DEPUTY
BY HAROLD BINDLOSS
HAWTREY'S DEPUTY
BY
HAROLD BINDLOSS
_Author of "The Impostor," "The Liberationist," etc._
Illustrated by
Cyrus Cuneo
WARD, LOCK & CO., LIMITED
LONDON, MELBOURNE AND TORONTO
1910
CONTENTS.
CHAPTER
I.--SALLY CREIGHTON
II.--SALLY TAKES CHARGE
III.--WYLLARD ASSENTS
IV.--A CRISIS
V.--THE OLD COUNTRY
VI.--HER PICTURE
VII.--AGATHA DOES NOT FLINCH
VIII.--THE TRAVELLING COMPANION
IX.--THE FOG
X.--DISILLUSION
XI.--AGATHA'S DECISION
XII.--WANDERERS
XIII.--THE SUMMONS
XIV.--AGATHA PROVES OBDURATE
XV.--THE BEACH
XVI.--THE FIRST ICE
XVII.--DEFEAT
XVIII.--A DELICATE ERRAND
XIX.--THE PRIOR CLAIM
XX.--THE FIRST STAKE
XXI.--GREGORY MAKES UP HIS MIND
XXII.--A PAINFUL REVELATION
XXIII.--THROUGH THE SNOW
XXIV.--THE LANDING
XXV.--NEWS OF DISASTER
XXVI.--THE RESCUE
XXVII.--IN THE WILDERNESS
XXVIII.--THE UNEXPECTED
XXIX.--CAST AWAY
XXX.--THE LAST EFFORT
XXXI.--WYLLARD COMES HOME
ILLUSTRATIONS
"In another moment Wyllard's last doubt vanished, and he sprang forward
with a gasp." . . . . . . _Frontispiece_
"She could not raise him wholly, and he cried out once when his injured
leg trailed in the snow."
"Then she turned to Sproatly. 'You can wash up those dishes on the
table.'"
"At length the door opened, and Agatha Ismay, wrapped in a long cloak,
came in."
"'Now,' he said, 'I won't let you fall.'"
"'You!' was all she said."
"In another moment Hawtrey sprang up on the platform, and she felt his
arms about her."
"Then something seemed to crack, and she saw the off-side horse stumble
and plunge."
"'Do you think--that--would have mattered?'"
"'Well,' she said, 'we have driven over as we promised!'"
"Agatha held her hands up ... as the man leaned down, and the next
moment she was strongly lifted."
"'I guess I needn't tell you where that is,' he said, and pointed to
the parallel of latitude that ran across."
"It seemed that he did not immediately notice her."
"'Are these things very much too big for you, Sally?'"

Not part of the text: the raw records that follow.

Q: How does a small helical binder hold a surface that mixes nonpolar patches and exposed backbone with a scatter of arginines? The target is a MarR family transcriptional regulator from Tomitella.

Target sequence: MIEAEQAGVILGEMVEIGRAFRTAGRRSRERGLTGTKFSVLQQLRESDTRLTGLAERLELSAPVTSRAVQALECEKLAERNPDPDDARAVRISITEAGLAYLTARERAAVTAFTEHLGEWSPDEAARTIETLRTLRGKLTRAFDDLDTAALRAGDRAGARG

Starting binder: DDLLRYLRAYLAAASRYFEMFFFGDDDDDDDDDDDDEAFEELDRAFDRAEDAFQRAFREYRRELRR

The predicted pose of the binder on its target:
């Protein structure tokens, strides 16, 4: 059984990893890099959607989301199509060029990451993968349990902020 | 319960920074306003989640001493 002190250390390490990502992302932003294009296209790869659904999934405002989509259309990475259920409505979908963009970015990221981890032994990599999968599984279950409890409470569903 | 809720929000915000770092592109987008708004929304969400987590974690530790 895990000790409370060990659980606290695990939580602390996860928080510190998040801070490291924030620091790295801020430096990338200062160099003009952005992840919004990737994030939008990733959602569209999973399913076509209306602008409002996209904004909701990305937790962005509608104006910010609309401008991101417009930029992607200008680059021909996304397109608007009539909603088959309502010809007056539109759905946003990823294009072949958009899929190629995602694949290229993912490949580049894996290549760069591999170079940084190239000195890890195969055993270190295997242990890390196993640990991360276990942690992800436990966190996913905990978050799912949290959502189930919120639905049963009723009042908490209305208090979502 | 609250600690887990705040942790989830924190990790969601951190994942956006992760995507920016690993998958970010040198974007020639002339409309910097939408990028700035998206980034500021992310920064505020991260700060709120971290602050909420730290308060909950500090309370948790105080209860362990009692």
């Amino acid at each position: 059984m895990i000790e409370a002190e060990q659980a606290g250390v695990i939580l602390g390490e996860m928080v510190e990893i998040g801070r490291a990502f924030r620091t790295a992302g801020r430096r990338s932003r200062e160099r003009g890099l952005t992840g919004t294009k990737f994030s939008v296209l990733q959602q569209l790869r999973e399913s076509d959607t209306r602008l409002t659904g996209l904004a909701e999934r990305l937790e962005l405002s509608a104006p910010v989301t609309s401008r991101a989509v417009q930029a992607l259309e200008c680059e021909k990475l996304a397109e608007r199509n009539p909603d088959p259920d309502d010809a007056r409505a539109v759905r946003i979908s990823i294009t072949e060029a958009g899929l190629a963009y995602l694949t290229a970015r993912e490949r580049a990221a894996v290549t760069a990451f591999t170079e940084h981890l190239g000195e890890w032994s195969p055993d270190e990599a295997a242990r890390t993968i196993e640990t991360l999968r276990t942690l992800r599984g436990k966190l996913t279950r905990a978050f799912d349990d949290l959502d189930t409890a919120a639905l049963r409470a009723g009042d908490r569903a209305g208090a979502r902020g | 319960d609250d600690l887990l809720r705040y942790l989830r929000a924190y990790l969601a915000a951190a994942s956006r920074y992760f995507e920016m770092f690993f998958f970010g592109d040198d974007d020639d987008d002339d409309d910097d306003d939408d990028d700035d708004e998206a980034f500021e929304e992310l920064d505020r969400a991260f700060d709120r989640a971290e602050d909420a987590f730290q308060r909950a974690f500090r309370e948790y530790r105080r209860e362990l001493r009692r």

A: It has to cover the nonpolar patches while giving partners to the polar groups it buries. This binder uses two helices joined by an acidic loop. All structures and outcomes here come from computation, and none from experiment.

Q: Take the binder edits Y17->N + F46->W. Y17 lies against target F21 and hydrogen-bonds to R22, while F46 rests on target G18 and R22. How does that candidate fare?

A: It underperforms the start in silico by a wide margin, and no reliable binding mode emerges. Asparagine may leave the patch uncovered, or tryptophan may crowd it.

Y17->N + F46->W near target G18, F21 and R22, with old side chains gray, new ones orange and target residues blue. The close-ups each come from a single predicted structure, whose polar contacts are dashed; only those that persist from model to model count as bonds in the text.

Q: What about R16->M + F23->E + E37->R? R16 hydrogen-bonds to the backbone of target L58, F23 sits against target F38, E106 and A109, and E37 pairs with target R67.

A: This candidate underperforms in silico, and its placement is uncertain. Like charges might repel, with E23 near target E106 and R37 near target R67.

"It shambled forward in a curious manner."
"'I thought you might save Gregory, if I told you.'"
"'I was waiting for you,' she said simply."
HAWTREY'S DEPUTY.
CHAPTER I.
SALLY CREIGHTON.
The frost outside was bitter, and the prairie, which rolled back from
Lander's in long undulations to the far horizon, gleamed white beneath
the moon, but there was warmth and brightness in Stukely's wooden barn.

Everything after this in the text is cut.